Statistics suggest that the family-linked donor pool is shrinking even as the recipients in need multiply and the problem is growing.
But it may well be that nearly all the perceived fears of abuse may be alleviated by proper regulation, stringent safeguards and judicious enforcement.
The impression that this will lead to deregulation is misplaced, when the answer could actually be greater regulation.
We generally agree that an unfettered market model should be avoided and could, instead, look at a regulatory model that requires the entire process to be managed.
For example, organ recipients can be carefully selected and prioritised based not on their ability to pay but on clear
and objective medical considerations such as the length of time on dialysis, age, medical needs and chances of recovery.
Equally, the matching of donors can be based on medical compatibility, health factors, ability to receive pre- and
post-operative care and the informed consent of the donor and his family. No patient should lose his place in the queue because of his inability to pay.
For example, there could be a tax levied on each transplant, which could help fund transplants for patients who fail the means test. Medical insurance cover can also apply. Even the Government need not subsidise these transplants.
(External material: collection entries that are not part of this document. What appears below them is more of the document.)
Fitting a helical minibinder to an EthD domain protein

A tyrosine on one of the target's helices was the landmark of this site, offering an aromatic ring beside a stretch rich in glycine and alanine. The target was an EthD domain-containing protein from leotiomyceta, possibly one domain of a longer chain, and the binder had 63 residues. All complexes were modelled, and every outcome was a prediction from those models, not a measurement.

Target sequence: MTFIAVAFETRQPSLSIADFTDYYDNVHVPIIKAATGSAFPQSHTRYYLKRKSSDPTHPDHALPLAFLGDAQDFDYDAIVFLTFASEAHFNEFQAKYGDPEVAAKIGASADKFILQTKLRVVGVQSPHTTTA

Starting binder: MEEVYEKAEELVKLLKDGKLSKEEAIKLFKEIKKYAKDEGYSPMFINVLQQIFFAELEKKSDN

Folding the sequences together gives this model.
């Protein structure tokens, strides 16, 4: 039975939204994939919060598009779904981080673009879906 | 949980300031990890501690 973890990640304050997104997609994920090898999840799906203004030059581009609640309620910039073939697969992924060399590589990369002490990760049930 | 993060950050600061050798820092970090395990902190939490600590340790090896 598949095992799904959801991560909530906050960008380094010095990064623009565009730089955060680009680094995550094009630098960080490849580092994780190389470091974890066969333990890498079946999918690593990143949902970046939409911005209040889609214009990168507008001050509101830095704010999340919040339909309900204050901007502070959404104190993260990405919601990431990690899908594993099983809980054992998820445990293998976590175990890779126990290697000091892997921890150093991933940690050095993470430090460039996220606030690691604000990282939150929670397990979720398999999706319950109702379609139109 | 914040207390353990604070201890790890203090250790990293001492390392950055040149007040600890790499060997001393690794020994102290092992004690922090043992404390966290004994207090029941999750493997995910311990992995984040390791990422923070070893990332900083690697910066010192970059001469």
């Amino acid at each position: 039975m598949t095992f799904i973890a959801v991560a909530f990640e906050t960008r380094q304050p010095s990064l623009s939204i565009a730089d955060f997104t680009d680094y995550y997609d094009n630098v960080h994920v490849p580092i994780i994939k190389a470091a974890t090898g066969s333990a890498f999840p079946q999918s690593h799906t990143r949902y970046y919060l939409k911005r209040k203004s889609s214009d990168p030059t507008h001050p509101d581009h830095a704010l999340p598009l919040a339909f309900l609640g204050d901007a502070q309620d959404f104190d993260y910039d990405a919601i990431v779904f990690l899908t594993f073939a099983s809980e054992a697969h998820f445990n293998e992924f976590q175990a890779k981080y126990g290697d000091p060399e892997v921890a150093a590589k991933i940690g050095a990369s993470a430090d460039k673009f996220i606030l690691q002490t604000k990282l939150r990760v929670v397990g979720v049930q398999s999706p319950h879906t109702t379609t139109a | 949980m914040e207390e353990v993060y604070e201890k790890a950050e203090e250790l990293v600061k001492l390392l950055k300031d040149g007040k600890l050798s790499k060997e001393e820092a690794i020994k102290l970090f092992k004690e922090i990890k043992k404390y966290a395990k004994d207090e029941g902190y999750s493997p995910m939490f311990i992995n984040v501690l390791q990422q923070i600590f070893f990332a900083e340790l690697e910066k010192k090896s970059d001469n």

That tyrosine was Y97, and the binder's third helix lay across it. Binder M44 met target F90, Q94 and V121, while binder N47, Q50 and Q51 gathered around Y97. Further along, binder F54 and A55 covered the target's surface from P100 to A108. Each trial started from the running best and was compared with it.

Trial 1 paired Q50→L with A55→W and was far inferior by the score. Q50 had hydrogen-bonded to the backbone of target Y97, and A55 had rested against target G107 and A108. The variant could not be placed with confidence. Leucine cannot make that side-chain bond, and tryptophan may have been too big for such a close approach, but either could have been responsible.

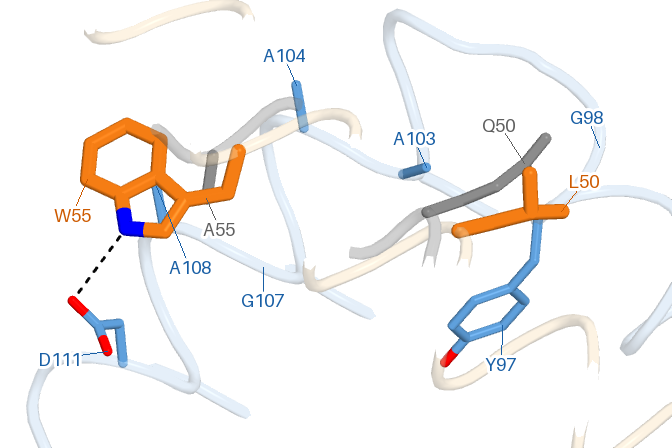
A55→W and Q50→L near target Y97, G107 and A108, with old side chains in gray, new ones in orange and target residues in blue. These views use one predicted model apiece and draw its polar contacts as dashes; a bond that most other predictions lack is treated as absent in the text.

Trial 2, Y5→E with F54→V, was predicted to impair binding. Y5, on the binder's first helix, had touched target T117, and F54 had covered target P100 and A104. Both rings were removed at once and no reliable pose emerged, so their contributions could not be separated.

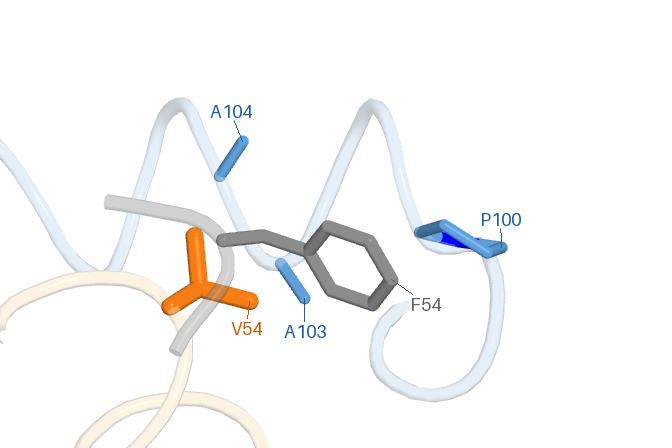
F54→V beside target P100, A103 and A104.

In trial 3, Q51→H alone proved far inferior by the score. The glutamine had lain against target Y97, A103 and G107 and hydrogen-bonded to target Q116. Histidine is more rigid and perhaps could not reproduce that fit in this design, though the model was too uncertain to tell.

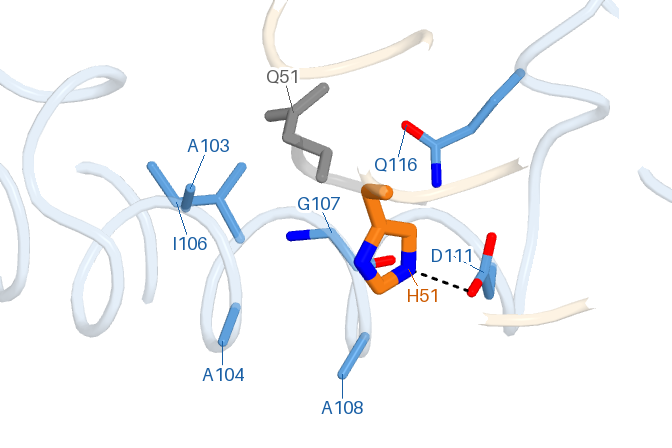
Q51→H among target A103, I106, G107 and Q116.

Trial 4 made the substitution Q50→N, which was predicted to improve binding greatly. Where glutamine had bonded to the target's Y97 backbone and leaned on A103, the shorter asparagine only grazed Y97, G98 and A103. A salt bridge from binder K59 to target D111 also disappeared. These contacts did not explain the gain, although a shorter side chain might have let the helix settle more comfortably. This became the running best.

This way, available kidneys can go to the medically deserving on merit and not just to the rich.
The process can be managed by a medical committee led by doctors from the private and public sectors to ensure that it is as fair and transparent as possible.
The main issue here is not ethics or money, but the degree of acceptable medical risk. Expecting donors to be completely altruistic seems akin to expecting our surgeons to work for free.
If the medical risks of a donor living without a kidney are acceptable, then how different are voluntary transplants between unrelated persons from the practice of surrogate motherhood for a fee, which is accepted elsewhere?
Our laws now withhold available kidneys from those who will die without them. We must not shy away from taking a hard, pragmatic look at how we can make our laws fairer and more humane.